Don’t Put off This Chore: Learn How to Clean Your Oven

Do You Smell Something Burning Every Time You Turn on Your Oven?

No appliance is as important to a home kitchen as an oven. Unfortunately, most people shirk the important chore of oven cleaning because, like grout cleaning, it's very time-consuming and laborious. However, a dirty oven can actually be detrimental to your cooking. Grimy oven walls reflect heat unevenly, cooking your food less efficiently than a clean oven would. If you make the task part of your regular kitchen cleaning routine, it will become habitual and get easier over time.

How to Clean an Oven

If you have no experience and you're wondering how to clean an oven, you'll first need to make your way through an endless web of oven cleaners and make some choices. Some products are foams or sprays that demand a bit of elbow grease while others work overnight and simply wipe clean in the morning. Some products also call for the oven to be heated through in order to penetrate caked-on food residue thoroughly.

Organic oven cleaners are less harsh on your eyes and nose, and they're also better for the environment. Brands like Restore are made with plant-based solvents and citric acid rather than strong chemicals. Keep in mind, though, that organic cleaners may still irritate sensitive skin.
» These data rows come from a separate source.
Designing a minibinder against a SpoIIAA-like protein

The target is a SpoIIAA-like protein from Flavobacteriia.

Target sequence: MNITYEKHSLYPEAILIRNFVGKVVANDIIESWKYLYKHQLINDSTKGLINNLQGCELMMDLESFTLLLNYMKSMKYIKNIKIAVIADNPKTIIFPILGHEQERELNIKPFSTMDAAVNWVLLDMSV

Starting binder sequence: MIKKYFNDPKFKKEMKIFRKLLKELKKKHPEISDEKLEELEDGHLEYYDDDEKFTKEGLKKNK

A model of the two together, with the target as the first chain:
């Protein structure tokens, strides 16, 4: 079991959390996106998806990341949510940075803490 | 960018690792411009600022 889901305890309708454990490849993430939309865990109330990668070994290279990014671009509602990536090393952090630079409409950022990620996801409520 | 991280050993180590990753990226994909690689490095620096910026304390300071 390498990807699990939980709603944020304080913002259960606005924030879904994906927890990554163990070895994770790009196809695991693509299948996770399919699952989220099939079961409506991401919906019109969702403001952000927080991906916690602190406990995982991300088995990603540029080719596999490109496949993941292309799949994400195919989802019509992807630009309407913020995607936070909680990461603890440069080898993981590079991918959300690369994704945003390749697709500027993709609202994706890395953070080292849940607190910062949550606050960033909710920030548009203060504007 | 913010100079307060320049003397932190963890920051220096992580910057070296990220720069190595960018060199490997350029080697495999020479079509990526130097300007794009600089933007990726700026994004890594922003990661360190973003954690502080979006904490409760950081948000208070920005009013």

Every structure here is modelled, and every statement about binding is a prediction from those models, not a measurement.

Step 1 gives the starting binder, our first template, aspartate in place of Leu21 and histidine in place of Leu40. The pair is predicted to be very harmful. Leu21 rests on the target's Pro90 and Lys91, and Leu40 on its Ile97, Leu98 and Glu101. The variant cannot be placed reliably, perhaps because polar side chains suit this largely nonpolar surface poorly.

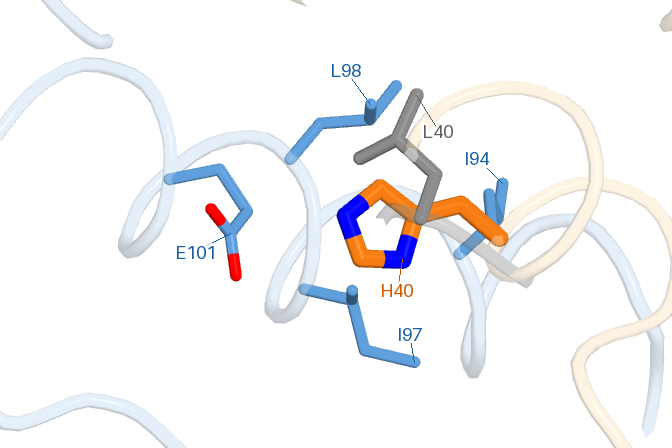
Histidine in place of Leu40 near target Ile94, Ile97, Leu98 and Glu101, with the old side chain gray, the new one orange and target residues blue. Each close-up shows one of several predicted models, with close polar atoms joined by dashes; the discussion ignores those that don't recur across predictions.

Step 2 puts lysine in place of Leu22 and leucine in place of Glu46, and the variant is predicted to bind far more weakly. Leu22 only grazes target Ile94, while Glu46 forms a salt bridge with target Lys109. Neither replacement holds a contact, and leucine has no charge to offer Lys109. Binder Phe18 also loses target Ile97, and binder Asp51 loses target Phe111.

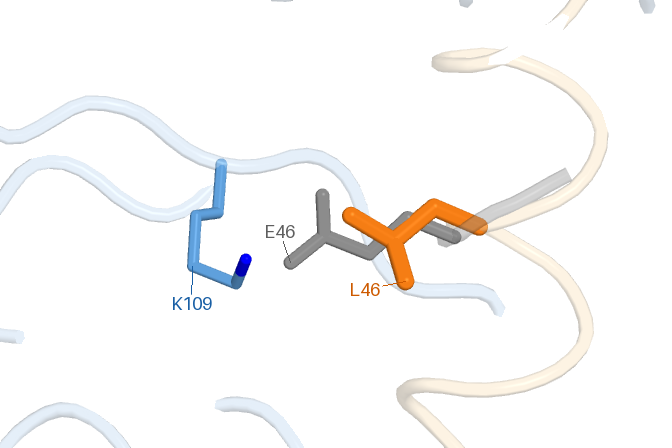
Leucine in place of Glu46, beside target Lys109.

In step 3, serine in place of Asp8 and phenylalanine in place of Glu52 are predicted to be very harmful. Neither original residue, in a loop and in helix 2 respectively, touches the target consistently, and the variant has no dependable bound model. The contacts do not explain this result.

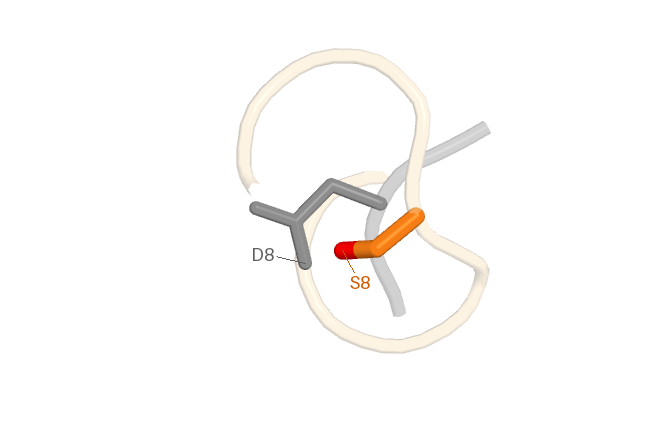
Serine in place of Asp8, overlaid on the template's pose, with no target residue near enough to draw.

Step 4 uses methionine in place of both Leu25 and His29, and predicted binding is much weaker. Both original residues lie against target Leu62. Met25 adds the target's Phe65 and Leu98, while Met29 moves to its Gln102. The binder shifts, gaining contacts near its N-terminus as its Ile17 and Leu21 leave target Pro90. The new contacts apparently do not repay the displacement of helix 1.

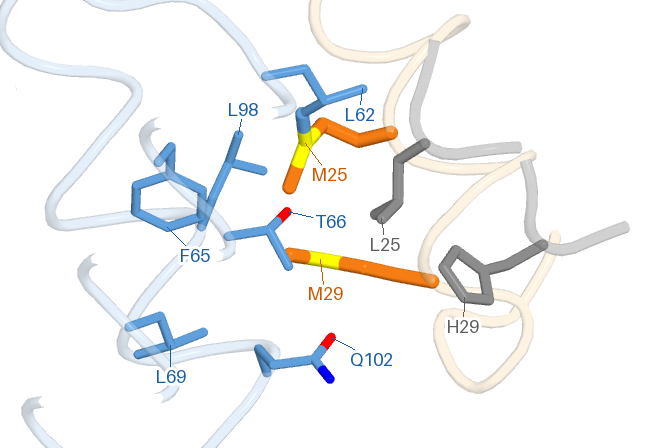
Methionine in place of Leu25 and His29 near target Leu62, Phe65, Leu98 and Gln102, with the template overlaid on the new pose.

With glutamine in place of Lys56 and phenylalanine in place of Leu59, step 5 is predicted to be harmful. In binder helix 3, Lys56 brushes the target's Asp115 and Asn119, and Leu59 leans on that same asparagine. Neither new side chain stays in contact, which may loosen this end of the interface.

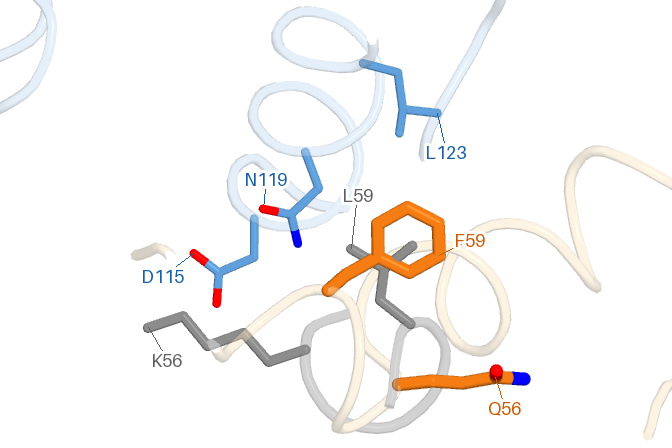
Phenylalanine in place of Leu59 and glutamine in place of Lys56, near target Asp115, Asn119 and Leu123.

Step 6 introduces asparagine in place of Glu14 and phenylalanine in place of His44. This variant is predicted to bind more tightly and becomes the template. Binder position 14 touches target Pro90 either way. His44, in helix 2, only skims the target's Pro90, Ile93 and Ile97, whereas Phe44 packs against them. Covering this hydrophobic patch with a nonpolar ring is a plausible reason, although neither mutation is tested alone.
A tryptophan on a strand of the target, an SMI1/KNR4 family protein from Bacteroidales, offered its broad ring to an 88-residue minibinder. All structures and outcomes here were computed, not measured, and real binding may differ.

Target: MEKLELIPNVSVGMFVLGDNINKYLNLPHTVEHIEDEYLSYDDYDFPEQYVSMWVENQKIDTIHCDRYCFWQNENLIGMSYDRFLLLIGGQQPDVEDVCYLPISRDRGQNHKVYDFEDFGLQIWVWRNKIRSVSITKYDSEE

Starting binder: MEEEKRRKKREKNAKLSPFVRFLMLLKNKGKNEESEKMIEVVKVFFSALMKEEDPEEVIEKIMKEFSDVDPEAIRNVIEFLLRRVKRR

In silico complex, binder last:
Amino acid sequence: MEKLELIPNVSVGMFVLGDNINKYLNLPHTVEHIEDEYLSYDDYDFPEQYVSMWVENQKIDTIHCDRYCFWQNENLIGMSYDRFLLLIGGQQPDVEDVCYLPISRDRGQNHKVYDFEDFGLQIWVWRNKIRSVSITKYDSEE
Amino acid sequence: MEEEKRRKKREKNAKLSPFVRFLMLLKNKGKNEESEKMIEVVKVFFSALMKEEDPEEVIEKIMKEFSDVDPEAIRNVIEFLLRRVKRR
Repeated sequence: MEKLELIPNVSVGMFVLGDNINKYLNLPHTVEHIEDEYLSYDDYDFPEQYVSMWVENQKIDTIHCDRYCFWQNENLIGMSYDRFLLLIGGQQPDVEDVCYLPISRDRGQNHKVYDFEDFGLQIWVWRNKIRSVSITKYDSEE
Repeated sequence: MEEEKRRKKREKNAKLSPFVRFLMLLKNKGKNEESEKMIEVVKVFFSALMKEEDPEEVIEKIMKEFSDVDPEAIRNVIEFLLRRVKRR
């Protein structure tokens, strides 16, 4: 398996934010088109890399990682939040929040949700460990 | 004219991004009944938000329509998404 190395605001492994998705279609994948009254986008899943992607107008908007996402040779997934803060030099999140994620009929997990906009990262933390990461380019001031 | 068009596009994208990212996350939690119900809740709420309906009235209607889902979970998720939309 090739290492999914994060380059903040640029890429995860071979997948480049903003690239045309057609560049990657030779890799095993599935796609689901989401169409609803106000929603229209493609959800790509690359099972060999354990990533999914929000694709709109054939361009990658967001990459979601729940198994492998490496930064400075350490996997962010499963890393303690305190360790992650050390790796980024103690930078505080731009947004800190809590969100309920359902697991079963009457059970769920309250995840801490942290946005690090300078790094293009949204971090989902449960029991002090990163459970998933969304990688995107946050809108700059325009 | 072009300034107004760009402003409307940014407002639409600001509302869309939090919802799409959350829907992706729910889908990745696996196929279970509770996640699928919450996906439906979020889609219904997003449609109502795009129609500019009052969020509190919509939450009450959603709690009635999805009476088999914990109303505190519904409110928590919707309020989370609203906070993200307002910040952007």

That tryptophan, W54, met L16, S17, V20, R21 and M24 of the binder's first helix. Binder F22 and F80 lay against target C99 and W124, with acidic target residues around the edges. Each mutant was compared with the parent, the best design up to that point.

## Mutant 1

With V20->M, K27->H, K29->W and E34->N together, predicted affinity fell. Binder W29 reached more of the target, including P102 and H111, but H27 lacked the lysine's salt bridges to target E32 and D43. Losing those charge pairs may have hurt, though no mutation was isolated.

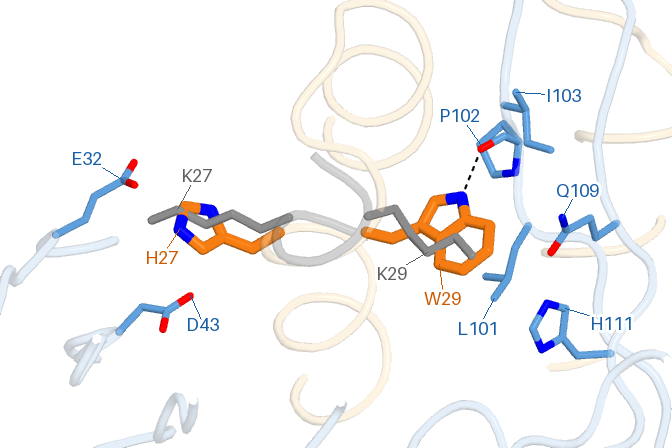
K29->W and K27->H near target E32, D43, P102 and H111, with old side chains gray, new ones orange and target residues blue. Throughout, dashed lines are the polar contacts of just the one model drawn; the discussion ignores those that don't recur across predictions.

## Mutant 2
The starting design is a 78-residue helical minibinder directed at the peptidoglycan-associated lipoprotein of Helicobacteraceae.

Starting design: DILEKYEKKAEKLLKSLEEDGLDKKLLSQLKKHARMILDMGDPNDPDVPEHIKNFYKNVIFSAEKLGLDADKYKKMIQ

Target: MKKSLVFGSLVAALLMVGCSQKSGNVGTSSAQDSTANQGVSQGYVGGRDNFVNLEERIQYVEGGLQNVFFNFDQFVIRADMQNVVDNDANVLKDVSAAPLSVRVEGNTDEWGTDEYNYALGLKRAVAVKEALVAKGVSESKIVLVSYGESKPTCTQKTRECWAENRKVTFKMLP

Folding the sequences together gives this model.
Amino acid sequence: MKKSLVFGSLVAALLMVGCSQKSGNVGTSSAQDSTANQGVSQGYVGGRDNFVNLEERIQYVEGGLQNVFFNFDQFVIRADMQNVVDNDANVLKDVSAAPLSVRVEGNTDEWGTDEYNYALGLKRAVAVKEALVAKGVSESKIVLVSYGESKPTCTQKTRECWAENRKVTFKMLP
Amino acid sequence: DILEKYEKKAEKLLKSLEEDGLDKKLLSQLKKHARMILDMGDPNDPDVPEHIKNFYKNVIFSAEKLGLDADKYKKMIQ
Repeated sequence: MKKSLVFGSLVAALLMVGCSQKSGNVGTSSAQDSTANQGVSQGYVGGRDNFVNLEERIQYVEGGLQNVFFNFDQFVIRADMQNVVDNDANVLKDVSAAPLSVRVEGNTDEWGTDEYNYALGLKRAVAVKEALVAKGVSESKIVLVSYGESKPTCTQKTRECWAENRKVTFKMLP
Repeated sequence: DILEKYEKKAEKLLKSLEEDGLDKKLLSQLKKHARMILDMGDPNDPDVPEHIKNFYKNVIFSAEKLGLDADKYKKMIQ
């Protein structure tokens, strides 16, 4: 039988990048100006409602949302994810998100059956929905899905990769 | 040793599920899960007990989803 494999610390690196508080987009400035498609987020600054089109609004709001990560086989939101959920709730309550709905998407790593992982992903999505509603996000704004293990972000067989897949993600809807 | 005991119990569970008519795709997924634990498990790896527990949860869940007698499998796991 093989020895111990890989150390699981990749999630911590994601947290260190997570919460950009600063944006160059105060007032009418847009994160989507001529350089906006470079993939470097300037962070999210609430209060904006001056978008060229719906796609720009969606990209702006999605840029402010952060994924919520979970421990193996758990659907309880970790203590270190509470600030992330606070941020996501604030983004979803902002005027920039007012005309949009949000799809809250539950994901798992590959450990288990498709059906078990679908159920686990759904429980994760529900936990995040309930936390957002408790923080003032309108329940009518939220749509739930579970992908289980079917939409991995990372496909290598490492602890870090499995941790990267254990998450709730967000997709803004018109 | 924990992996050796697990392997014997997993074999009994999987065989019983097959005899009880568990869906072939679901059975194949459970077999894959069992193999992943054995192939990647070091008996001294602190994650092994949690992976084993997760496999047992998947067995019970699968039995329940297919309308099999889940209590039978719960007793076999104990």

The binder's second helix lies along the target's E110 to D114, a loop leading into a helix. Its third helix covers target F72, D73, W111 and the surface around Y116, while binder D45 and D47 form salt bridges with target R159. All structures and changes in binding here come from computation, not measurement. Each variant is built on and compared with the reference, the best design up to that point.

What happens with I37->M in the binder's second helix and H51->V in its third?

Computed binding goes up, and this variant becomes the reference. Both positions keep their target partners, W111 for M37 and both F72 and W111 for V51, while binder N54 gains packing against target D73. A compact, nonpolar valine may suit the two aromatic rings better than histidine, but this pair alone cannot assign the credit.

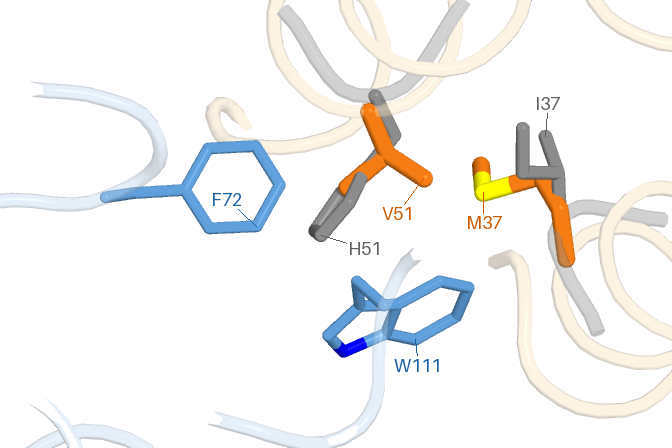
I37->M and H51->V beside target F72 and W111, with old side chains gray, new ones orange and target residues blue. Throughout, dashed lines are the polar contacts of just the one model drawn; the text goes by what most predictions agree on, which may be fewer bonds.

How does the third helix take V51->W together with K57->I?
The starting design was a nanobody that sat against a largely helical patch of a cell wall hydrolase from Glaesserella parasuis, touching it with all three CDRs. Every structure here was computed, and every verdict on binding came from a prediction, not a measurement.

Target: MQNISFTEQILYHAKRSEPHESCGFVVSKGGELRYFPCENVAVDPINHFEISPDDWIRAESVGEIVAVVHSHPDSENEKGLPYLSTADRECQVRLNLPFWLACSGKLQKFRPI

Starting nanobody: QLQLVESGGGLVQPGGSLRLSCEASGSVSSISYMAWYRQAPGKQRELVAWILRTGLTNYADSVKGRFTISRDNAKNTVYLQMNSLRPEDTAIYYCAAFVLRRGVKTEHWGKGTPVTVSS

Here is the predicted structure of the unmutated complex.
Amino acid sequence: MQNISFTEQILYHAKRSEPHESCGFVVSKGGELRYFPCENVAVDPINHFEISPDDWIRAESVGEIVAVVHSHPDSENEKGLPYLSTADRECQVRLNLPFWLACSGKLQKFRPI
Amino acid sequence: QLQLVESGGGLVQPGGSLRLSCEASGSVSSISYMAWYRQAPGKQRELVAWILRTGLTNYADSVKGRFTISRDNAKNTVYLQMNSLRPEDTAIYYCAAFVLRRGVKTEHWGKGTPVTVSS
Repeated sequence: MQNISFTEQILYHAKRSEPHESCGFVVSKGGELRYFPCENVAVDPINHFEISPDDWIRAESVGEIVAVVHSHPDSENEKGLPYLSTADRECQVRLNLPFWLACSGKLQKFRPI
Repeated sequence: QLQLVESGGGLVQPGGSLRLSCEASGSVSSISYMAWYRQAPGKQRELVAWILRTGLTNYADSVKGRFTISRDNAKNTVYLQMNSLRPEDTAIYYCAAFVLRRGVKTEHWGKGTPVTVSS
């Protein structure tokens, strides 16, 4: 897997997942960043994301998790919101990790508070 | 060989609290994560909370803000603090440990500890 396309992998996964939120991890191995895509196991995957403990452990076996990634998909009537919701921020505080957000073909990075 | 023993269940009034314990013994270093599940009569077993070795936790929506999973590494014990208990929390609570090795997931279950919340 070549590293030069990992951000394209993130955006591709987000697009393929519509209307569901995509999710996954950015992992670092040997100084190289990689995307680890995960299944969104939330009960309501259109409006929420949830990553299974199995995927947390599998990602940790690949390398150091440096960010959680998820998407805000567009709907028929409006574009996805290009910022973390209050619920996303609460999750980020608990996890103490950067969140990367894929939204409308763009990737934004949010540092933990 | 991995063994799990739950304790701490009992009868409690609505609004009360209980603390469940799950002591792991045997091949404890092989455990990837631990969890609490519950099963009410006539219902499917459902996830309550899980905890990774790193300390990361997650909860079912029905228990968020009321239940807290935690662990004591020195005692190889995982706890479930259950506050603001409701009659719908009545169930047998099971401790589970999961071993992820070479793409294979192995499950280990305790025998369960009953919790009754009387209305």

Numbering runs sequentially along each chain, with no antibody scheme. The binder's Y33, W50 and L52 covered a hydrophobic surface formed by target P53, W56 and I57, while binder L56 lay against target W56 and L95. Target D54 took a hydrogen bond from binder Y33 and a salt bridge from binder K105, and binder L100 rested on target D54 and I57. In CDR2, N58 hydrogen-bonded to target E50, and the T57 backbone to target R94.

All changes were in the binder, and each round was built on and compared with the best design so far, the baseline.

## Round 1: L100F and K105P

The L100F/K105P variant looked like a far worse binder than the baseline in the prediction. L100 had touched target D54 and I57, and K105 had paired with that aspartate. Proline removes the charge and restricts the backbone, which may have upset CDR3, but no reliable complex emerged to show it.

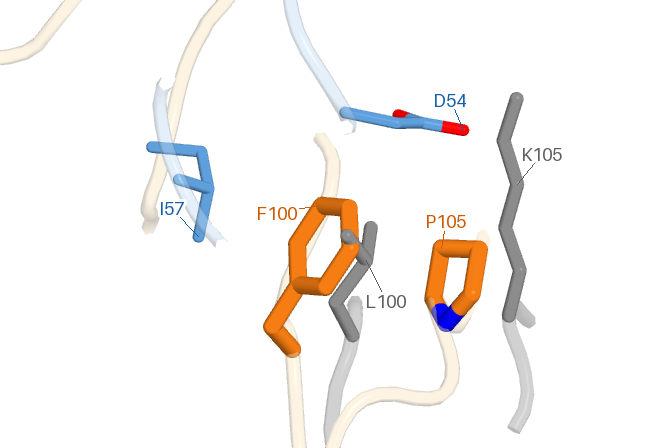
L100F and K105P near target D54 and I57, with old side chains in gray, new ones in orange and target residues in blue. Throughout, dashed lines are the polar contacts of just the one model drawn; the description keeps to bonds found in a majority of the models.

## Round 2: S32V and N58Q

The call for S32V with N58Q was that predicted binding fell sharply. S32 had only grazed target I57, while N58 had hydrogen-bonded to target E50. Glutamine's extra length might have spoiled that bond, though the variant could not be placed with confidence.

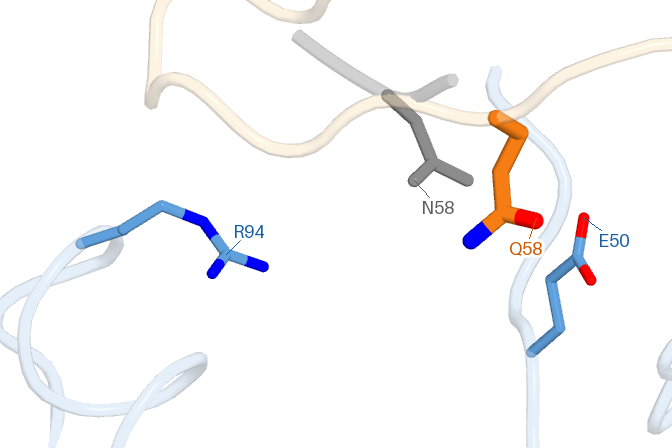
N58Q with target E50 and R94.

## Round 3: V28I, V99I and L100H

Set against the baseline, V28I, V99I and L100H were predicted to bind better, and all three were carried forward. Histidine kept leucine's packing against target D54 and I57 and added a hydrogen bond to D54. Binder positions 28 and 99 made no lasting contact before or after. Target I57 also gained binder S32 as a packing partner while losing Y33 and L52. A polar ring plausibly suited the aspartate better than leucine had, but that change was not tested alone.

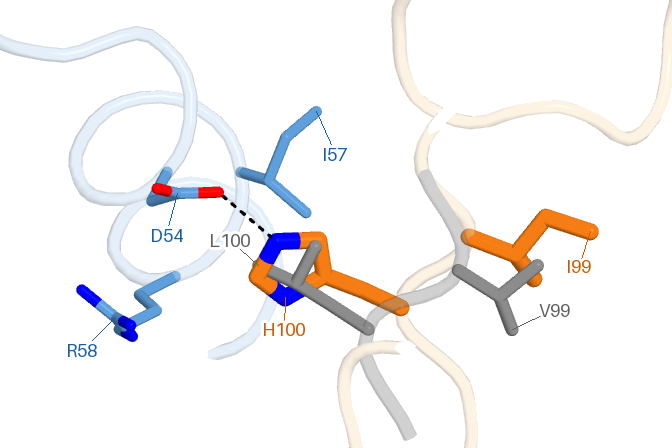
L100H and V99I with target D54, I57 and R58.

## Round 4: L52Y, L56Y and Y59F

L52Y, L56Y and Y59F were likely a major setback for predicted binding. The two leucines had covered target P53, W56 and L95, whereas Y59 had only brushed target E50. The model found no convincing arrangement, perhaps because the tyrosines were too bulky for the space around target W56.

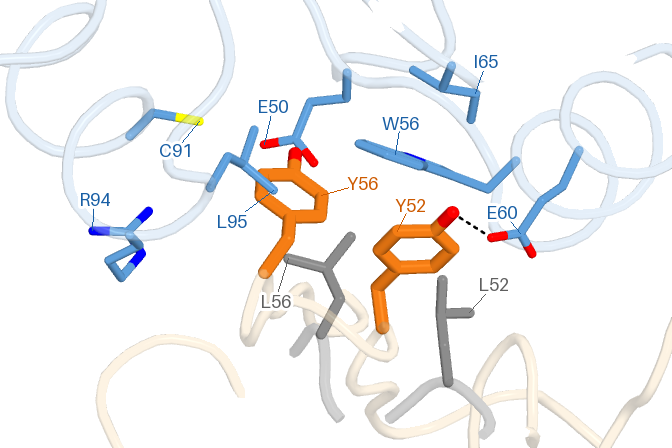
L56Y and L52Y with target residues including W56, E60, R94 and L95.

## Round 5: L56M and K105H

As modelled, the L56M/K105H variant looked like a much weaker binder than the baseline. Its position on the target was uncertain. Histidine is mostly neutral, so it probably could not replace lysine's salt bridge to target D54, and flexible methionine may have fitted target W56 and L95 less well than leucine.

As with home pet odor removal, you can also use old-fashioned baking soda to clean your oven. Sprinkle a thick layer on the bottom of your (cool) oven and spray it with water until it's moist but not saturated. Keep moistening the soda every hour or so, but don't allow it to dry out. After a few hours, scrape the soda (and the food it's absorbed) out of the oven, then rinse with a clean, wet washcloth.

Self-Cleaning Ovens

If you own a self-cleaning oven, your process is as simple as turning a knob and relaxing for a few hours while it "does its thing." Basically, self-cleaning ovens heat their interiors to around 900 degrees, effectively burning all caked-on food bits to powdery ash, which is easily swept up at the end of the cycle. The door will stay locked throughout the cleaning process to prevent injuries, but there may be smoke as the baked-on food burns up.

Oven Cleaning Tips

  • Let the oven heat to about 200 degrees, then cool slightly before you start cleaning. The heat will give your cleaner a boost.
  • Remove your racks and soak them in hot, soapy water while the interior of the oven is being cleaned.
  • To prevent baked-on spills in the first place, line the bottom of your oven (under the heating coils) with heavy-duty tin foil. Replace as needed.